以下是填写上述函数代码体的几个提示。首先,您可以使用*星号运算符构建完整的重复列表:
>>> row = [0] * 7
>>> row
[0, 0, 0, 0, 0, 0, 0]
接下来,您可以在列表中嵌套列表;但是当移动列表时要小心,因为列表的名称实际上就像一个指针:
>>> mat = []
>>> n = 2
>>> for i in range(n*3):
mat.append(row)
>>> mat
[[0, 0, 0, 0, 0, 0, 0],
[0, 0, 0, 0, 0, 0, 0],
[0, 0, 0, 0, 0, 0, 0],
[0, 0, 0, 0, 0, 0, 0],
[0, 0, 0, 0, 0, 0, 0],
[0, 0, 0, 0, 0, 0, 0]]
>>> mat[0][0] = 1
>>> mat
[[1, 0, 0, 0, 0, 0, 0],
[1, 0, 0, 0, 0, 0, 0],
[1, 0, 0, 0, 0, 0, 0],
[1, 0, 0, 0, 0, 0, 0],
[1, 0, 0, 0, 0, 0, 0],
[1, 0, 0, 0, 0, 0, 0]]
您可以通过单独创建子列表(行)或使用list(old_list)构造函数来制作副本来避免上述问题。正确构建它时,您可以访问/操作嵌套列表的元素,如下所示:
>>> mat[0][0] = 1
>>> mat[1][2] = 'Q_Q'
>>> mat[2][0] = 3
>>> mat[2][2] = 5
>>> mat
[[1, 0, 0, 0, 0, 0, 0],
[0, 0, 'Q_Q', 0, 0, 0, 0],
[3, 0, 5, 0, 0, 0, 0],
[0, 0, 0, 0, 0, 0, 0],
[0, 0, 0, 0, 0, 0, 0],
[0, 0, 0, 0, 0, 0, 0]]
答案 1 :(得分:1)
In [13]: [[0]*8 for el in range(8)]
Out[13]:
[[0, 0, 0, 0, 0, 0, 0, 0],
[0, 0, 0, 0, 0, 0, 0, 0],
[0, 0, 0, 0, 0, 0, 0, 0],
[0, 0, 0, 0, 0, 0, 0, 0],
[0, 0, 0, 0, 0, 0, 0, 0],
[0, 0, 0, 0, 0, 0, 0, 0],
[0, 0, 0, 0, 0, 0, 0, 0],
[0, 0, 0, 0, 0, 0, 0, 0]]
或类似地,
In [21]: [[a for a in range(el*8,(el+1)*8)] for el in range(8)]
Out[21]:
[[0, 1, 2, 3, 4, 5, 6, 7],
[8, 9, 10, 11, 12, 13, 14, 15],
[16, 17, 18, 19, 20, 21, 22, 23],
[24, 25, 26, 27, 28, 29, 30, 31],
[32, 33, 34, 35, 36, 37, 38, 39],
[40, 41, 42, 43, 44, 45, 46, 47],
[48, 49, 50, 51, 52, 53, 54, 55],
[56, 57, 58, 59, 60, 61, 62, 63]]
答案 2 :(得分:1)
你的问题被标记为Numpy,因此它的形式可以让你把它变成Numpy矩阵。
from numpy import matrix
repeat = 3
width = 7
rows_per_iteration = 3
# The 1st row is also the 4th and 7th, the 2nd is also the 5th and 8th, etc.

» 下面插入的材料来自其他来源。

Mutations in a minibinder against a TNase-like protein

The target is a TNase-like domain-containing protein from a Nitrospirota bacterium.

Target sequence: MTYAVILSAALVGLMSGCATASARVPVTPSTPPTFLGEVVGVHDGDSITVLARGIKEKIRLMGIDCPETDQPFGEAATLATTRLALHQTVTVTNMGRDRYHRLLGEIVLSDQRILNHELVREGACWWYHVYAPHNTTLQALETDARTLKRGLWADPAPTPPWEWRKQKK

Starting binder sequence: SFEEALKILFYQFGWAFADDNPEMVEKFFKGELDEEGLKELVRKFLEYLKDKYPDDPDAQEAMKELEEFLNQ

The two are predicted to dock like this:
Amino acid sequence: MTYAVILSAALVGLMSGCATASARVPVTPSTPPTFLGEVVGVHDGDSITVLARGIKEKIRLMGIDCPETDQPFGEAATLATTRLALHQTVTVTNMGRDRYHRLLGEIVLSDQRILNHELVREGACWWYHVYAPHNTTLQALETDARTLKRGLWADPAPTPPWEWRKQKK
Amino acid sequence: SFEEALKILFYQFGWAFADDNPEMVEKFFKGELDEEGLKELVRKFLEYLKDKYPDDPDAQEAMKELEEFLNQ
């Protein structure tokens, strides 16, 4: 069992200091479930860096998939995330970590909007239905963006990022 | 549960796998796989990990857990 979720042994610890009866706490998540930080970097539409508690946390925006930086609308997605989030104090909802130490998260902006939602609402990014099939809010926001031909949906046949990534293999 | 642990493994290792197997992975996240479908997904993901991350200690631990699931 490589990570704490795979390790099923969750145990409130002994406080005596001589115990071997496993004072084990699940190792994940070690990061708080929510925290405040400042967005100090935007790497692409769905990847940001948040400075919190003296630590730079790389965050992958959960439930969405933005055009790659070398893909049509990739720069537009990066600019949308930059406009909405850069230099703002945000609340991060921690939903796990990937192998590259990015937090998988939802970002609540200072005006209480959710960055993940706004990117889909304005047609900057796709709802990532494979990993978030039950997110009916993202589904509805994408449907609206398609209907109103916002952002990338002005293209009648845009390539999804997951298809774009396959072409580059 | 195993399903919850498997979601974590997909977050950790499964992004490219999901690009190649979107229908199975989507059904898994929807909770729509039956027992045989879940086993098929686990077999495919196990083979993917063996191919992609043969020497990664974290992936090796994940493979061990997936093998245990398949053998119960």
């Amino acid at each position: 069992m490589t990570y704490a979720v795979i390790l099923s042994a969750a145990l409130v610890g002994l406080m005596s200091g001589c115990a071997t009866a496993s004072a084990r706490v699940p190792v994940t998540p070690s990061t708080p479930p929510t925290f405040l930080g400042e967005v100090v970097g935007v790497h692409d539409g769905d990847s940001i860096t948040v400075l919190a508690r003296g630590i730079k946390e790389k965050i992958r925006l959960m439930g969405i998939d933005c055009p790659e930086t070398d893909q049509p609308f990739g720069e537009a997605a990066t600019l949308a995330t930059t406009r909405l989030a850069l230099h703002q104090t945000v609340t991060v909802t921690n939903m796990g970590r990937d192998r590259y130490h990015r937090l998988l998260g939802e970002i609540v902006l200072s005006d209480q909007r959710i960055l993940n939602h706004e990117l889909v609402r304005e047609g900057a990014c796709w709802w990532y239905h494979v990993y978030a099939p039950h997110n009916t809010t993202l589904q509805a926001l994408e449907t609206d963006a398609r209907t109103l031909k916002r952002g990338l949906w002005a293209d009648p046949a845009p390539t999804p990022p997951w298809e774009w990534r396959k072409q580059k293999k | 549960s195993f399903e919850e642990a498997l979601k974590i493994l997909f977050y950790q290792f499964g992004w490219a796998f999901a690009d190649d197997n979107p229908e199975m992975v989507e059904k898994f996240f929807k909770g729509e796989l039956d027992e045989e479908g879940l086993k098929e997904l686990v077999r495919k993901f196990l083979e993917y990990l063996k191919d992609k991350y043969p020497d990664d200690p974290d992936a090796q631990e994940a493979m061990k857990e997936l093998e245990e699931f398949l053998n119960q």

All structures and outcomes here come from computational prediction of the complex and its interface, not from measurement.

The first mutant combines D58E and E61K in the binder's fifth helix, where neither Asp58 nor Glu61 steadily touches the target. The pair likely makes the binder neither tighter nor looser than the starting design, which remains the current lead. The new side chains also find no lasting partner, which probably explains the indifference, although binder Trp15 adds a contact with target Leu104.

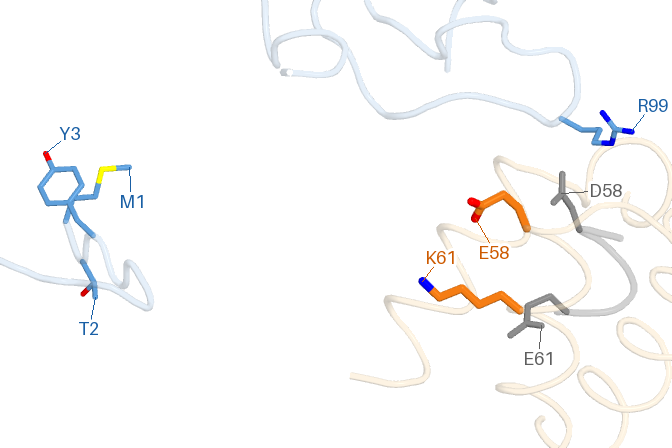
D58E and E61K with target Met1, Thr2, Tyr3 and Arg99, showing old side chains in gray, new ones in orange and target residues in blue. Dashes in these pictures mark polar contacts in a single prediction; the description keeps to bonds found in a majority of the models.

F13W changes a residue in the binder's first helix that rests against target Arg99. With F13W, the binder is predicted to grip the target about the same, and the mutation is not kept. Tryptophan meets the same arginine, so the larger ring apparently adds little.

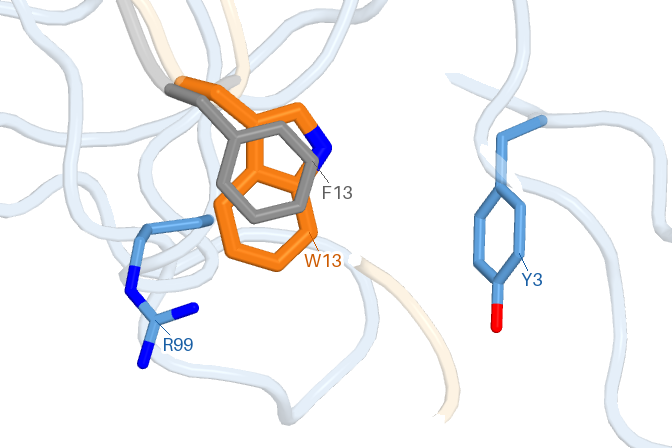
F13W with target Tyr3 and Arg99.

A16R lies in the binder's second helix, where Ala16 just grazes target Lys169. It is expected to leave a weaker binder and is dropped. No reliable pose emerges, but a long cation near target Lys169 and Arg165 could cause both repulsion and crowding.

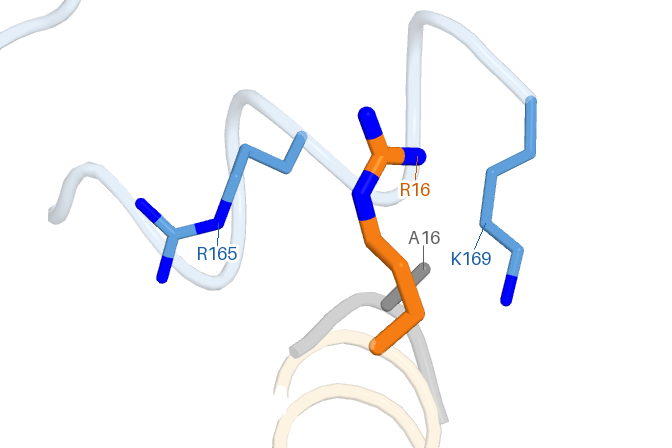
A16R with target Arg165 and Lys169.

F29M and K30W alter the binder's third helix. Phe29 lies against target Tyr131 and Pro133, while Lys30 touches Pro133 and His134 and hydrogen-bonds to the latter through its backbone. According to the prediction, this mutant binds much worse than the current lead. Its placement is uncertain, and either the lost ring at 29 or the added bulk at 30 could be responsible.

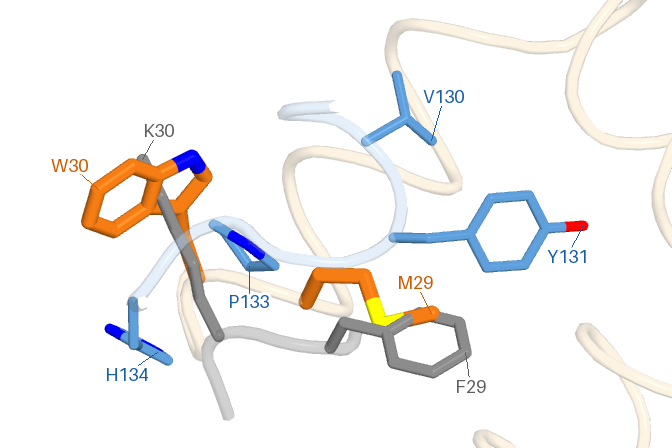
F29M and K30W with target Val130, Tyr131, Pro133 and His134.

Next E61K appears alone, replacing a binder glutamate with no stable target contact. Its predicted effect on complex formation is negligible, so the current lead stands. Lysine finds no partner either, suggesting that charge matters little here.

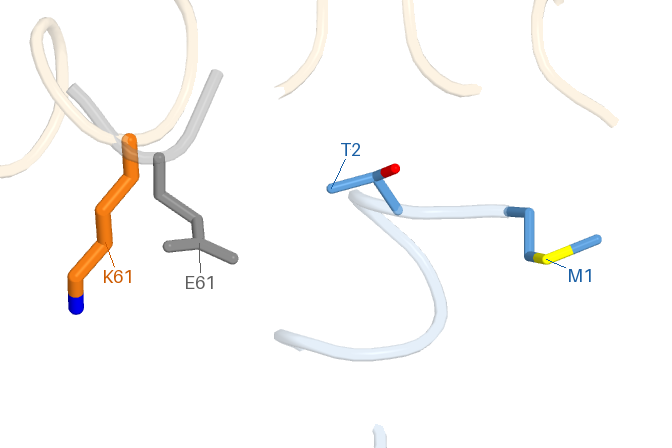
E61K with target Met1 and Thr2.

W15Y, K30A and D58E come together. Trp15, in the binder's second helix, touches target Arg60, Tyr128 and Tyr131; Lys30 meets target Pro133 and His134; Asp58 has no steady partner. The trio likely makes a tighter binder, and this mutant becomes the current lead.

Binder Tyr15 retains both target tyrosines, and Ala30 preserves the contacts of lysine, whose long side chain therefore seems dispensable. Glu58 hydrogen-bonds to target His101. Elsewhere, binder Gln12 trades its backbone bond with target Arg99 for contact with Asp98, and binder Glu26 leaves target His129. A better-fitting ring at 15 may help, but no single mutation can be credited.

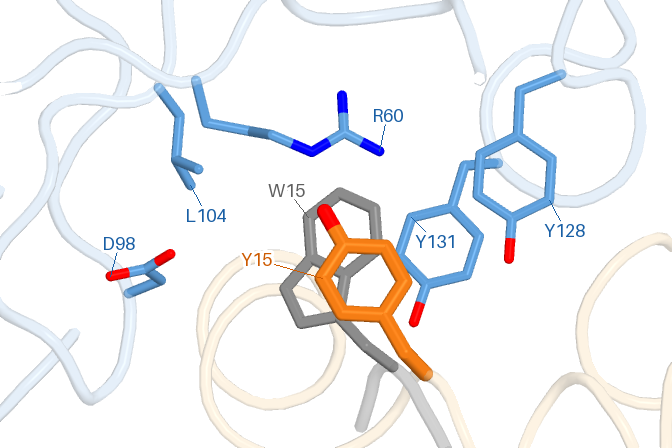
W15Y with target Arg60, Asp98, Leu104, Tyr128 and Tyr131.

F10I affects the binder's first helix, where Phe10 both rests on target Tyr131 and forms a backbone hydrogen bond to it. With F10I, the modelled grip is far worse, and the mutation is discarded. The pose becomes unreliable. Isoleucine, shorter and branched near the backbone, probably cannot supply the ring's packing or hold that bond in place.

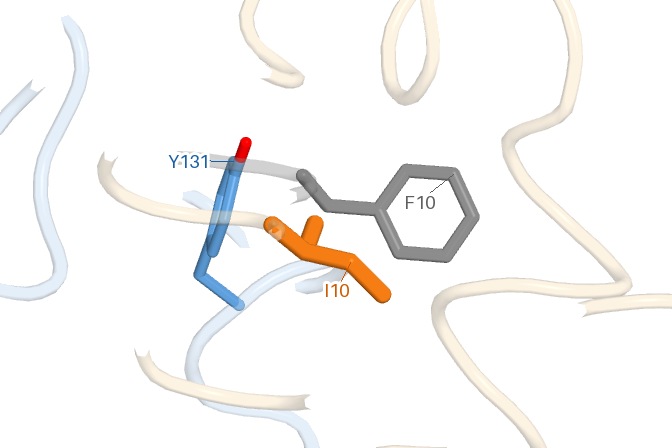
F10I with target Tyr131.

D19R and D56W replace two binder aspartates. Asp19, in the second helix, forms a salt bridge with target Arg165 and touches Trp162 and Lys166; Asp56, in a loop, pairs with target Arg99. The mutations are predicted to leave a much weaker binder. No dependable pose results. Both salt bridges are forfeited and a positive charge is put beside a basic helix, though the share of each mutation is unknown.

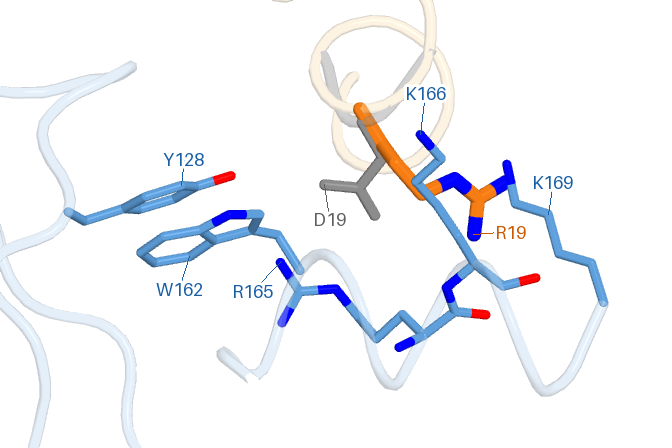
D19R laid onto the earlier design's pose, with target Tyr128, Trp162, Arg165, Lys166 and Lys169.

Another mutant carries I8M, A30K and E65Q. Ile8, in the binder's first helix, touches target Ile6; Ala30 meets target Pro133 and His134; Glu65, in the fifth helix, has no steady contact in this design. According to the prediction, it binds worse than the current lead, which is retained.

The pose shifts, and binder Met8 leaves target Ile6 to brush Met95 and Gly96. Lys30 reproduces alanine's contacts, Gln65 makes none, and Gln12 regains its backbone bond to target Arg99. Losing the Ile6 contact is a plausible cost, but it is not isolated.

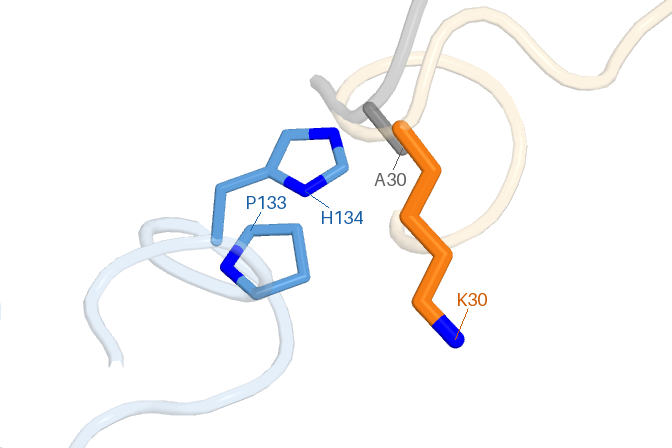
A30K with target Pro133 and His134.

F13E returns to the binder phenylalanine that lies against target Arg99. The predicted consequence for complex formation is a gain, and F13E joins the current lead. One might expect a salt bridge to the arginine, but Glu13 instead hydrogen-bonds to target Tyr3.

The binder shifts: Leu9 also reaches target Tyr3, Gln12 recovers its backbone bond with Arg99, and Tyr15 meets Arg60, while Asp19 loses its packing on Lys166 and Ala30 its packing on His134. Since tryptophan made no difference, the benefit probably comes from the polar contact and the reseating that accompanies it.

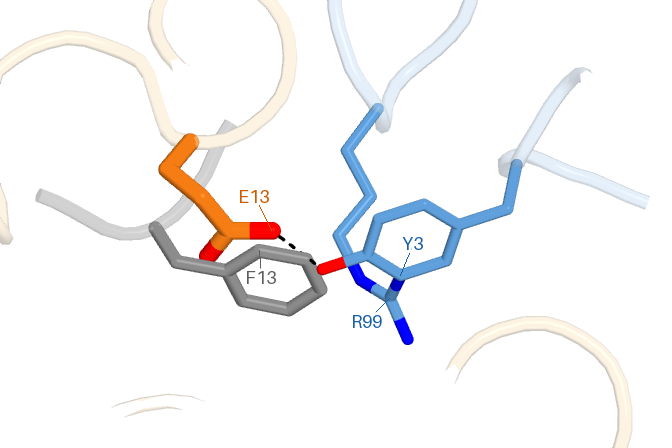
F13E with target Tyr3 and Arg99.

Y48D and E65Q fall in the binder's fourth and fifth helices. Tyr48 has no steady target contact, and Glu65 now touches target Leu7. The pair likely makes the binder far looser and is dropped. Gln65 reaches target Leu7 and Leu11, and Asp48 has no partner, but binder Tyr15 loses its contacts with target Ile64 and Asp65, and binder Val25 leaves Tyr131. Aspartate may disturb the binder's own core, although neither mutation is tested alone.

A = [[0] * width for Null in range(rows_per_iteration)] * repeat
A[0][0] = 1
A[1][1] = 1
A[2][2] = 1
A[0][3] = 'c'
A[0][4] = 0
A[0][5] = 'a'
A[0][6] = 'b'
A[1][3] = 'g'
A[1][4] = 'd'
A[1][5] = 't'
A[1][6] = 'f'
A[2][3] = 'm'
A[2][4] = 'h'
A[2][5] = 'u'
A[2][6] = 'k'
A_mat = matrix(A)
如果您打算在不使用矩阵的情况下使用它们,
repeat = 3
width = 7
rows_per_iteration = 3
total_rows = repeat * rows_per_iteration
A = [[0] * width for Null in range(total_rows)]

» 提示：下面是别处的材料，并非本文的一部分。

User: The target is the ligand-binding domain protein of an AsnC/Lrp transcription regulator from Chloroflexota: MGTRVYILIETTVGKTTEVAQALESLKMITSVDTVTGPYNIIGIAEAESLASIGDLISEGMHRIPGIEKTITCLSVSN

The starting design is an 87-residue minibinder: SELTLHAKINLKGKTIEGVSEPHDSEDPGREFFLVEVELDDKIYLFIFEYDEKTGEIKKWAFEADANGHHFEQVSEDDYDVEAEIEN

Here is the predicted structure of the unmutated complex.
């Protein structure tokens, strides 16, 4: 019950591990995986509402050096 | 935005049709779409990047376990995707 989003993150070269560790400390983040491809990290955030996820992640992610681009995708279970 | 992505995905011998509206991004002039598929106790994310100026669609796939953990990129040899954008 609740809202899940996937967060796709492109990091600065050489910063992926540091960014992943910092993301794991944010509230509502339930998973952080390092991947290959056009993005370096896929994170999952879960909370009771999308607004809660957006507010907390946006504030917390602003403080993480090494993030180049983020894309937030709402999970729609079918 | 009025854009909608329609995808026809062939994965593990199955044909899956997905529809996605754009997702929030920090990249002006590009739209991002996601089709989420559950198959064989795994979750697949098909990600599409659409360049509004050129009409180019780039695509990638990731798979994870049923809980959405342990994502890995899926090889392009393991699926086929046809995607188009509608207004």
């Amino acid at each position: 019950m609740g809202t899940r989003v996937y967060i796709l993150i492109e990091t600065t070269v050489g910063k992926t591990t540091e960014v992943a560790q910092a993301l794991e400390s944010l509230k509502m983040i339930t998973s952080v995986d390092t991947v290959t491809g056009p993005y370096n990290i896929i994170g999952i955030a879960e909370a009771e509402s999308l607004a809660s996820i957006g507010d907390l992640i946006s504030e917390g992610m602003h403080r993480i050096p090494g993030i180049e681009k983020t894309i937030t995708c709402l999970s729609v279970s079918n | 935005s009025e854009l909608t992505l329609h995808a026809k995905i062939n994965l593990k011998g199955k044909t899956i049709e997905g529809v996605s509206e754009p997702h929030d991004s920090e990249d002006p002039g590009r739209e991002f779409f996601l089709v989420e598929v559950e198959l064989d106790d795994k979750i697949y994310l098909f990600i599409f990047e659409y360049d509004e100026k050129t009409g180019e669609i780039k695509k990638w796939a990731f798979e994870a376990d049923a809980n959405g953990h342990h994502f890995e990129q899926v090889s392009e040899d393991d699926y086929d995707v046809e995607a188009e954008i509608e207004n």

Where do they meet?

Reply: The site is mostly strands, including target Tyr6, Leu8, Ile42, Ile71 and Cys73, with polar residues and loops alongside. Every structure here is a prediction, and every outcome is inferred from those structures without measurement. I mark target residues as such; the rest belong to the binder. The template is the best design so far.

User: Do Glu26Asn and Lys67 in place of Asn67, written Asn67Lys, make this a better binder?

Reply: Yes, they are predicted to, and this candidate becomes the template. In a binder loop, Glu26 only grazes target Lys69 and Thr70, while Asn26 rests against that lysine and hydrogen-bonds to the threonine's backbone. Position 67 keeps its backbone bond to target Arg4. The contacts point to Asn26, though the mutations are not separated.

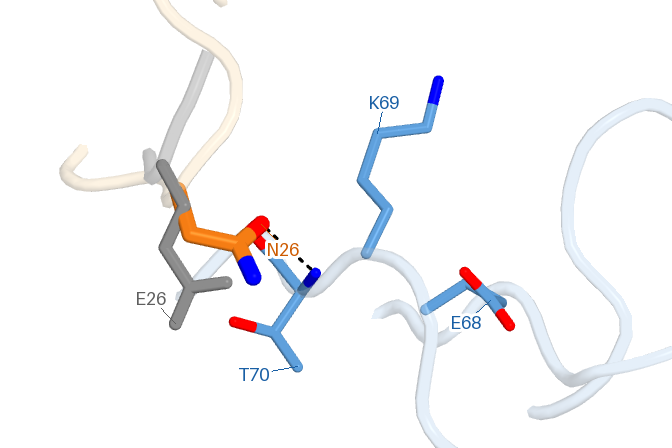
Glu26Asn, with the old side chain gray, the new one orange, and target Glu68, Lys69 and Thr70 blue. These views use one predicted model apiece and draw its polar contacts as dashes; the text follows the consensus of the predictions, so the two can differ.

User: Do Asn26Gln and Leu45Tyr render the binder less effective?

for np in range(0, total_rows, rows_per_iteration):
A[np][0] = 1
A[1 + np][1] = 1
A[2 + np][2] = 1
A[np][3] = 'c'
A[np][4] = 0
A[np][5] = 'a'
A[np][6] = 'b'
A[1 + np][3] = 'g'
A[1 + np][4] = 'd'
A[1 + np][5] = 't'
A[1 + np][6] = 'f'
A[2 + np][3] = 'm'
A[2 + np][4] = 'h'
A[2 + np][5] = 'u'
A[2 + np][6] = 'k'
实际上,每行会创建唯一的列表,而不是每隔3行重复一次。